1. An anti-collision vehicle, comprising:

a vehicle body (10); and

a damper device (20) located at a rear portion of the vehicle body (10), the damper device (20) comprising:

a base (100);

a first buffer module, comprising:

a buffer plate (105) parallel to the base (100), wherein a plurality of sliding blocks (107) are connected on the buffer plate (105) in a sliding manner;

the connecting rod assembly comprises two buffer rods (103), the two buffer rods (103) are symmetrically arranged, one end of each buffer rod (103) is hinged with the base (100), and the other end of each buffer rod (103) is hinged with the sliding block (107); and

a buffer spring (104) with one end fixedly connected with the buffer rod (103) and the other end fixedly connected with the base (100);

the second buffer module comprises a buffer baffle (200), and the buffer baffle (200) is fixedly connected to the buffer plate (105); the second buffer module adopts a multi-section aluminum alloy film honeycomb structure; and

at least one third buffer module fixedly connected to the second buffer module;

the third buffer module includes:

a connection plate (320) provided with two groups; and

the buffer frame assemblies (300) are positioned between the two connecting plates (320), the buffer frame assemblies (300) comprise a plurality of connecting rods (310), and the connecting rods (310) are fixedly connected;

in a single buffer rack assembly (300), the connecting rods (310) comprise a first connecting rod (311), a second connecting rod (312), a third connecting rod (313), a fourth connecting rod (314) and a fifth connecting rod (315);

the first connecting rod (311) and the second connecting rod (312) are fixedly connected to one end of the third connecting rod (313), and the fourth connecting rod (314) and the fifth connecting rod (315) are fixedly connected to the other end of the third connecting rod (313);

the adjacent included angles among the first connecting rod (311), the second connecting rod (312) and the third connecting rod (313) are 120 degrees, and the adjacent included angles among the third connecting rod (313), the fourth connecting rod (314) and the fifth connecting rod (315) are 120 degrees;

the base (100) is connected with the adjusting block (101) in a sliding manner, adjusting springs (102) are arranged at two ends of the adjusting block (101), one end of each adjusting spring (102) is fixedly connected with the adjusting block (101), and the other end of each adjusting spring (102) is fixedly connected with the base (100);

and the other end of the buffer rod (103) is hinged on the regulating block (101);

the device also comprises a lifting assembly (50) which is fixedly connected to the vehicle body (10), wherein the lifting assembly (50) is in transmission connection with the buffer device (20) so as to drive the buffer device (20) to adjust the height.

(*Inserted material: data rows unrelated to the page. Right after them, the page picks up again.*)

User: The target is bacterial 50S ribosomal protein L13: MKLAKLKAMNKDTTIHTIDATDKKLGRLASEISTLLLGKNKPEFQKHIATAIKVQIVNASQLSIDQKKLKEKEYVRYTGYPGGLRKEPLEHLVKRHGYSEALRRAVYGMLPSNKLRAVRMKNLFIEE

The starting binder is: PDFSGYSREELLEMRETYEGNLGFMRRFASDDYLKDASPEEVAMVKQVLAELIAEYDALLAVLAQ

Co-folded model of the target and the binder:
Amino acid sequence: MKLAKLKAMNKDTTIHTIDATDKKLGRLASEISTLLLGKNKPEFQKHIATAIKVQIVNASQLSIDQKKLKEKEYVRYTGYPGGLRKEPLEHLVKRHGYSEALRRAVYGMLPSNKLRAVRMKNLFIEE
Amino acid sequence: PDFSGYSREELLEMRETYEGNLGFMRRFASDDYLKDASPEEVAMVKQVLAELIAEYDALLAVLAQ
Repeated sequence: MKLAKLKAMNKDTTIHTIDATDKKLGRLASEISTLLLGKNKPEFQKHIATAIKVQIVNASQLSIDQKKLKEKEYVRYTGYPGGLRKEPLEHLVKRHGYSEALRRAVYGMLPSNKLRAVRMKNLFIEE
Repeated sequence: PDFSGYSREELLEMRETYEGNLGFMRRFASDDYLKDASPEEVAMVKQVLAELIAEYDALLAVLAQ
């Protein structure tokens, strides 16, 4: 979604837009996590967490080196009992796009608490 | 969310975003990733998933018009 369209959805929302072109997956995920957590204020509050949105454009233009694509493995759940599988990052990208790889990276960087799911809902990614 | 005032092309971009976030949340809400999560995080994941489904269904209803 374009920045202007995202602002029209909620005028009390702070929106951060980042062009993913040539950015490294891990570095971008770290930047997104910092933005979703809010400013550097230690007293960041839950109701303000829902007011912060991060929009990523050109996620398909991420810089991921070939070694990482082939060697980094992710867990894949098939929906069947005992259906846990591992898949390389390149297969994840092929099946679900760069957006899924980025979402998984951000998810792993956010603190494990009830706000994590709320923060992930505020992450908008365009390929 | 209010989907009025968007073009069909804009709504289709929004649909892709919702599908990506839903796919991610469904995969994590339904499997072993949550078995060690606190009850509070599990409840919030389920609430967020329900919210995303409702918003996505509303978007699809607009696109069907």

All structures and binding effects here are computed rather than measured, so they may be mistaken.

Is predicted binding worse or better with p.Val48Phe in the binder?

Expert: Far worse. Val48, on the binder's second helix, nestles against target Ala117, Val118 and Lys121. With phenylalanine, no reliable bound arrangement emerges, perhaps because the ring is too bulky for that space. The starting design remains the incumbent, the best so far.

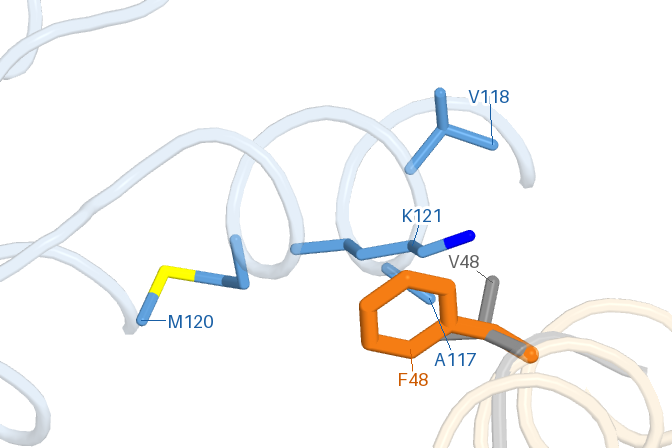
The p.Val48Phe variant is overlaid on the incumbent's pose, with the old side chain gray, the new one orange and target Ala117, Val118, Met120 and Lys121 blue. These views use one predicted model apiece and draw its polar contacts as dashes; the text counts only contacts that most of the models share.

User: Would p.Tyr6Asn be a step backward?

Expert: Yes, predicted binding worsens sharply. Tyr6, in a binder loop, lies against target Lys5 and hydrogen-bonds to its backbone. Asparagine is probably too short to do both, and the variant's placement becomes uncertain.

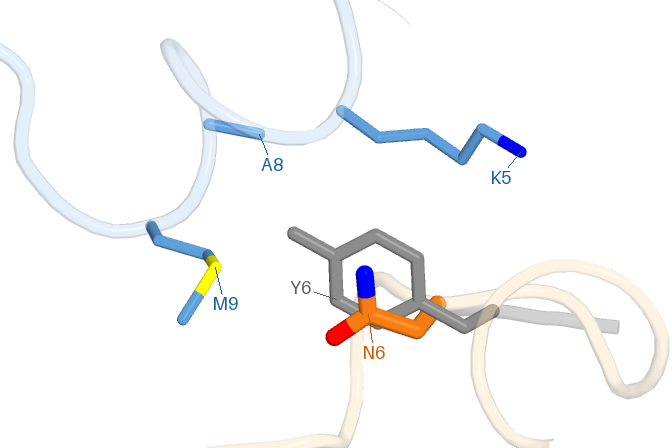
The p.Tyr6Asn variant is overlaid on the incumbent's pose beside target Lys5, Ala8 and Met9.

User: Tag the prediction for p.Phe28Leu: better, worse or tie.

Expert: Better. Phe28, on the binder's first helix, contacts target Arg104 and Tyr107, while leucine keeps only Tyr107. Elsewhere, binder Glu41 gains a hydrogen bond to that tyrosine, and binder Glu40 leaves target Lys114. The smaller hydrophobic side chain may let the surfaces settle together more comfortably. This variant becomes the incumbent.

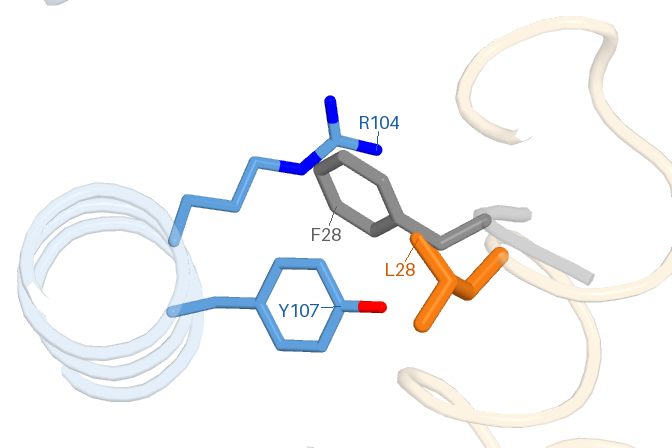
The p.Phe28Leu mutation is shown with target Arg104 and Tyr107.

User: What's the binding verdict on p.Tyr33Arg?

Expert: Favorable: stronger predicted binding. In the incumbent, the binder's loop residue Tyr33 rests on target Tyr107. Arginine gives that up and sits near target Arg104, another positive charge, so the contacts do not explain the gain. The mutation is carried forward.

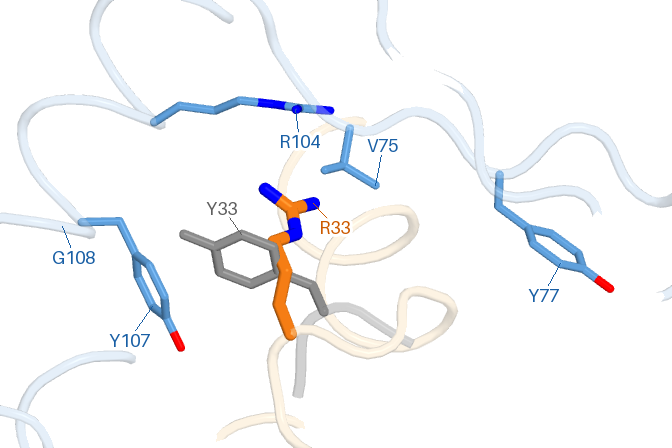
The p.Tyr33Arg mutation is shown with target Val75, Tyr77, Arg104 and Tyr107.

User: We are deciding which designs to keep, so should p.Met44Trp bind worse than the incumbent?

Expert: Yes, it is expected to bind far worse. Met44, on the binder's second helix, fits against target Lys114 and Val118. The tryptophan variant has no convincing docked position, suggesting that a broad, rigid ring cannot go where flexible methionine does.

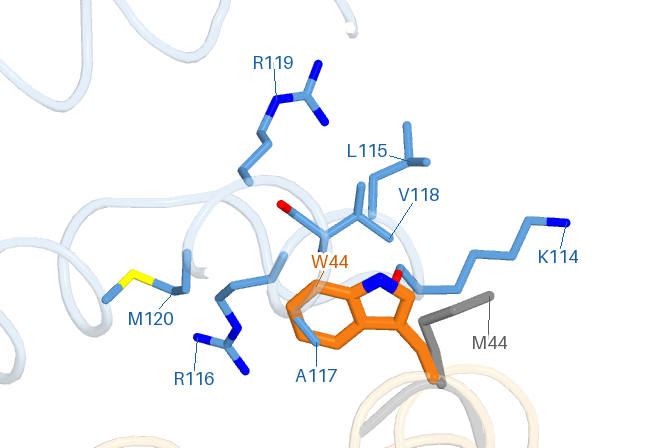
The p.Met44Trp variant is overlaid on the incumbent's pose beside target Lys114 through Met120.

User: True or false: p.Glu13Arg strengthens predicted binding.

2. The crashproof vehicle according to claim 1, characterized in that the lifting assembly (50) comprises a lifting cylinder (520), a cylinder body of the lifting cylinder (520) is fixedly connected with the vehicle body (10), and a cylinder rod of the lifting cylinder (520) is fixedly connected with the base (100).

3. The crash cart according to claim 1, further comprising a protective assembly fixedly attached to said base (100), said first, second and third buffer modules being located within said protective assembly.

4. The crash cart according to claim 3, wherein said protective assembly comprises:

a buffer panel (400) fixedly connected with the third buffer module; and

a protection side plate (410) with one end fixedly connected with the buffer panel (400) and the other end fixedly connected with the base (100), wherein the protection side plate (410) comprises a plurality of buffer side plates (411);

wherein adjacent buffer side plates (411) are hinged with each other.